**Assigned task**
Look in the listing below for the line that has "Consultant: A large", then return it and each following line up to and including the one with "Consultant: The calculation", exactly and without pictures.

**Input data**

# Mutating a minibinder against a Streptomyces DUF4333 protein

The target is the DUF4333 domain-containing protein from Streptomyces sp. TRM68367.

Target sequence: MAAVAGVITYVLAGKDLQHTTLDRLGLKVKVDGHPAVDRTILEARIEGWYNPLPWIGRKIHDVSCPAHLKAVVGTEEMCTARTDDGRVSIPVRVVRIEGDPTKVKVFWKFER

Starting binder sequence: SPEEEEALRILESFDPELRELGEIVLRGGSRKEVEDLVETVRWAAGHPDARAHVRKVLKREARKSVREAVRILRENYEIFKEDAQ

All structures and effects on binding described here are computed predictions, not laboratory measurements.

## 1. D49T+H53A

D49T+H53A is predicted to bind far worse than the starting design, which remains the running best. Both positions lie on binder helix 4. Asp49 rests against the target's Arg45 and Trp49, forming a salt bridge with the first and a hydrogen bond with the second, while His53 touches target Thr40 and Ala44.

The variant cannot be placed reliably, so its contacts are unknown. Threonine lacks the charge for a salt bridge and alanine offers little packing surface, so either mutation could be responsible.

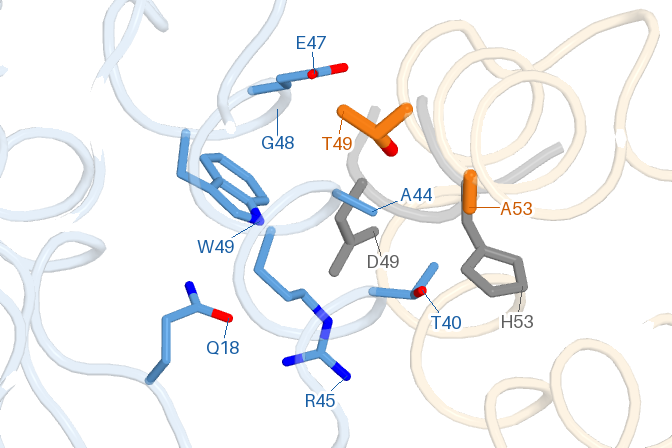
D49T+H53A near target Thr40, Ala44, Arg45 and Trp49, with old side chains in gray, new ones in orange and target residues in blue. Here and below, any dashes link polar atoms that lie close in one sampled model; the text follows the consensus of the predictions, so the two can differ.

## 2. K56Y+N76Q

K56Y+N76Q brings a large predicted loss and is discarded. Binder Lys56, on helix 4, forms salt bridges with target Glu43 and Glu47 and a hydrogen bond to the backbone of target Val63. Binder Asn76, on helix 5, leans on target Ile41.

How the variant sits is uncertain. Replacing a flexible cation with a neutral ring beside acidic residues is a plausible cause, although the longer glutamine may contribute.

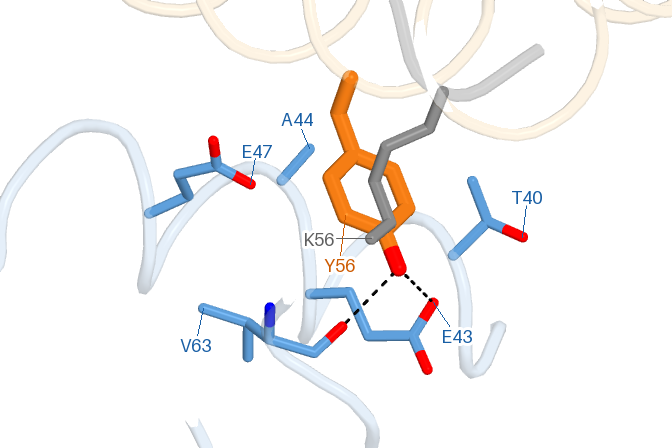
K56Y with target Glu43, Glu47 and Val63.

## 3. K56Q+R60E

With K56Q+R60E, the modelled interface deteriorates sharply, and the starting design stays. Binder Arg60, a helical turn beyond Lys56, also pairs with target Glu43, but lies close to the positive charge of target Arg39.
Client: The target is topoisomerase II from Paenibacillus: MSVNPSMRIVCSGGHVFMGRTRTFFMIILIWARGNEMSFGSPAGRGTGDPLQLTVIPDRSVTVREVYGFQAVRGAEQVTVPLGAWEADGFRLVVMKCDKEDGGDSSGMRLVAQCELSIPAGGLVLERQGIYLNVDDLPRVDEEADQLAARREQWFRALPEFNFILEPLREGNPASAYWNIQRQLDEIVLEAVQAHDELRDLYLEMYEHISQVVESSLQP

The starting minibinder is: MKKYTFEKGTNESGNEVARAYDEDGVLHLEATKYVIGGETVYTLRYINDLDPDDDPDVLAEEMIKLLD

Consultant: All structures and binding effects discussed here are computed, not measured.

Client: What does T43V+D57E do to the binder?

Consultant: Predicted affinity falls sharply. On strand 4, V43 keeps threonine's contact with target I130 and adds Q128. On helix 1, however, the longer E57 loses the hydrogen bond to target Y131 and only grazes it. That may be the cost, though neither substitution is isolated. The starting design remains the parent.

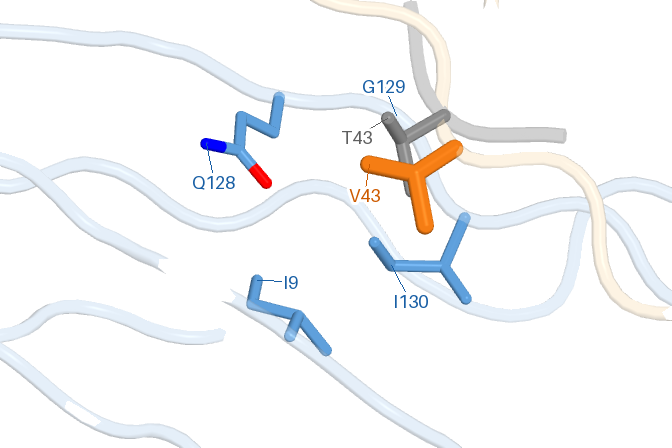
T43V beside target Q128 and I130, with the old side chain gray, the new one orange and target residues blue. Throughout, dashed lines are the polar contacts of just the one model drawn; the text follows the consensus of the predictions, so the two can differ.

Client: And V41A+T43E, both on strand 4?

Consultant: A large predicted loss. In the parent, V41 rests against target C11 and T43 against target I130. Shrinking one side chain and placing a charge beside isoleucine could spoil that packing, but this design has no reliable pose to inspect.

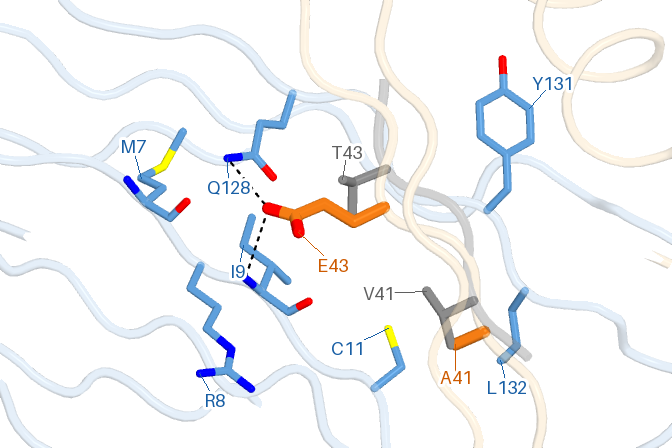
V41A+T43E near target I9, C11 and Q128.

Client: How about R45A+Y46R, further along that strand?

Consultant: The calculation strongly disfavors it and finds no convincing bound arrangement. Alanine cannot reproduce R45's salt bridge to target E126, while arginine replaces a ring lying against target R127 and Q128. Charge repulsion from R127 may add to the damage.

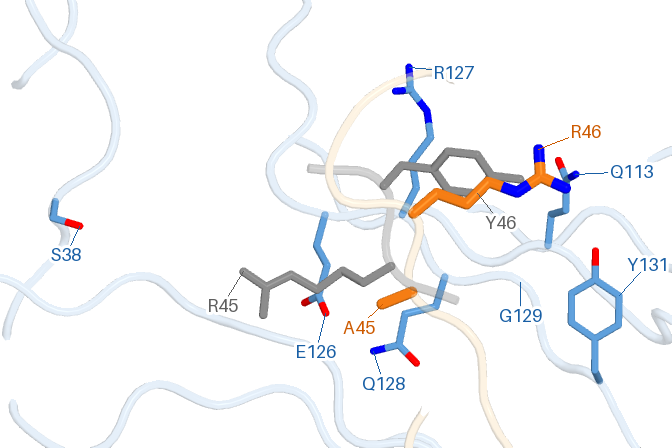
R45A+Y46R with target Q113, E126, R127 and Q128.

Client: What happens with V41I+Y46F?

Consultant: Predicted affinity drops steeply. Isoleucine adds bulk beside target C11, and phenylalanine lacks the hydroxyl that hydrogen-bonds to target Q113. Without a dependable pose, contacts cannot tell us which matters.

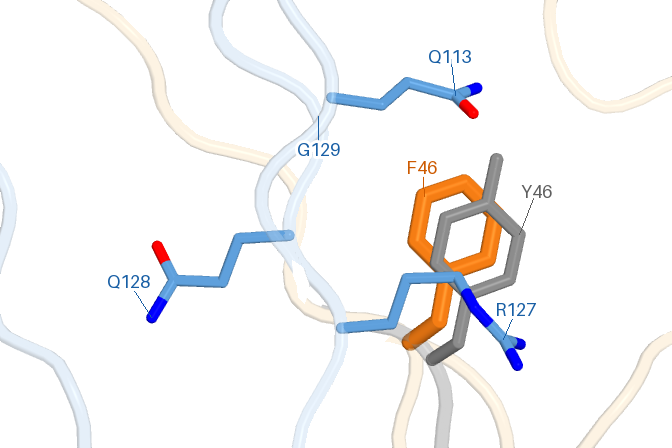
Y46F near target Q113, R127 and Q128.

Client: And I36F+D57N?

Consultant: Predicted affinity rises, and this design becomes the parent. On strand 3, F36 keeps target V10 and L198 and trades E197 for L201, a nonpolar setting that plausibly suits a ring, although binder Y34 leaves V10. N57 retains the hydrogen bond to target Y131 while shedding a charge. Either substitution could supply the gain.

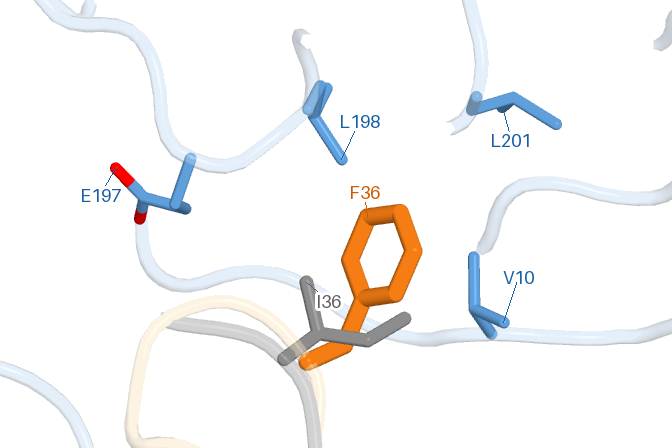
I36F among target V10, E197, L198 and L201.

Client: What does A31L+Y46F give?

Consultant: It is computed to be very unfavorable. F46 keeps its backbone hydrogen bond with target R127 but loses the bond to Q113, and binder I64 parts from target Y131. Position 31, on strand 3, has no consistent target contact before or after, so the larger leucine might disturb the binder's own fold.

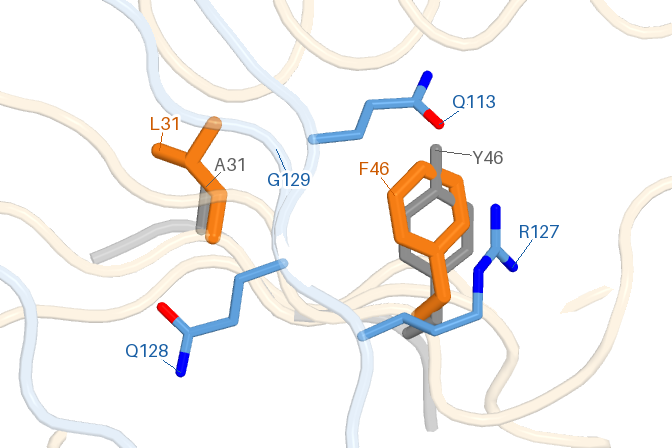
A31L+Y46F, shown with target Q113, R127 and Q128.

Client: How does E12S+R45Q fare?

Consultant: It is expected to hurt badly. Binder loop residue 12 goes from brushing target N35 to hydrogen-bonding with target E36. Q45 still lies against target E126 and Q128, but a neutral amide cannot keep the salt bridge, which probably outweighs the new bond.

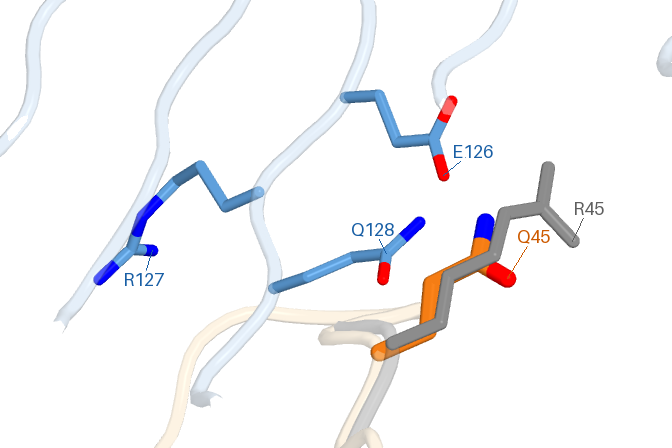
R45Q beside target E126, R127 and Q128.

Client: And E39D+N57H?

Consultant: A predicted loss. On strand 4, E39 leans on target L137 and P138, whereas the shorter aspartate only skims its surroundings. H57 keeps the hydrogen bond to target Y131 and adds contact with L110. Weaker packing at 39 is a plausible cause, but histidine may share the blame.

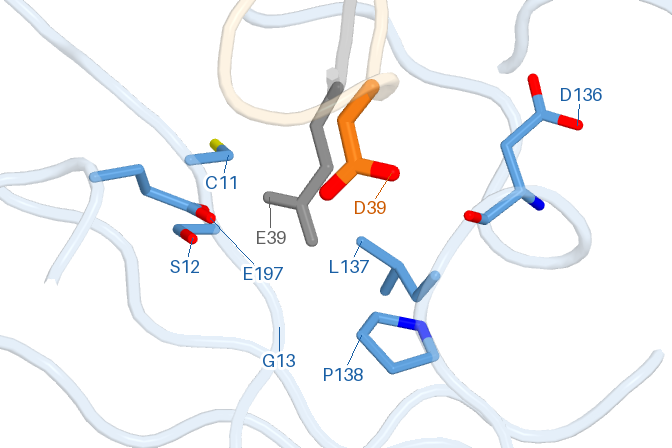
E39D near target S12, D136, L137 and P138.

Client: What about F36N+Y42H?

**Output of the task**
Consultant: A large predicted loss. In the parent, V41 rests against target C11 and T43 against target I130. Shrinking one side chain and placing a charge beside isoleucine could spoil that packing, but this design has no reliable pose to inspect.

V41A+T43E near target I9, C11 and Q128.

Client: How about R45A+Y46R, further along that strand?

Consultant: The calculation strongly disfavors it and finds no convincing bound arrangement. Alanine cannot reproduce R45's salt bridge to target E126, while arginine replaces a ring lying against target R127 and Q128. Charge repulsion from R127 may add to the damage.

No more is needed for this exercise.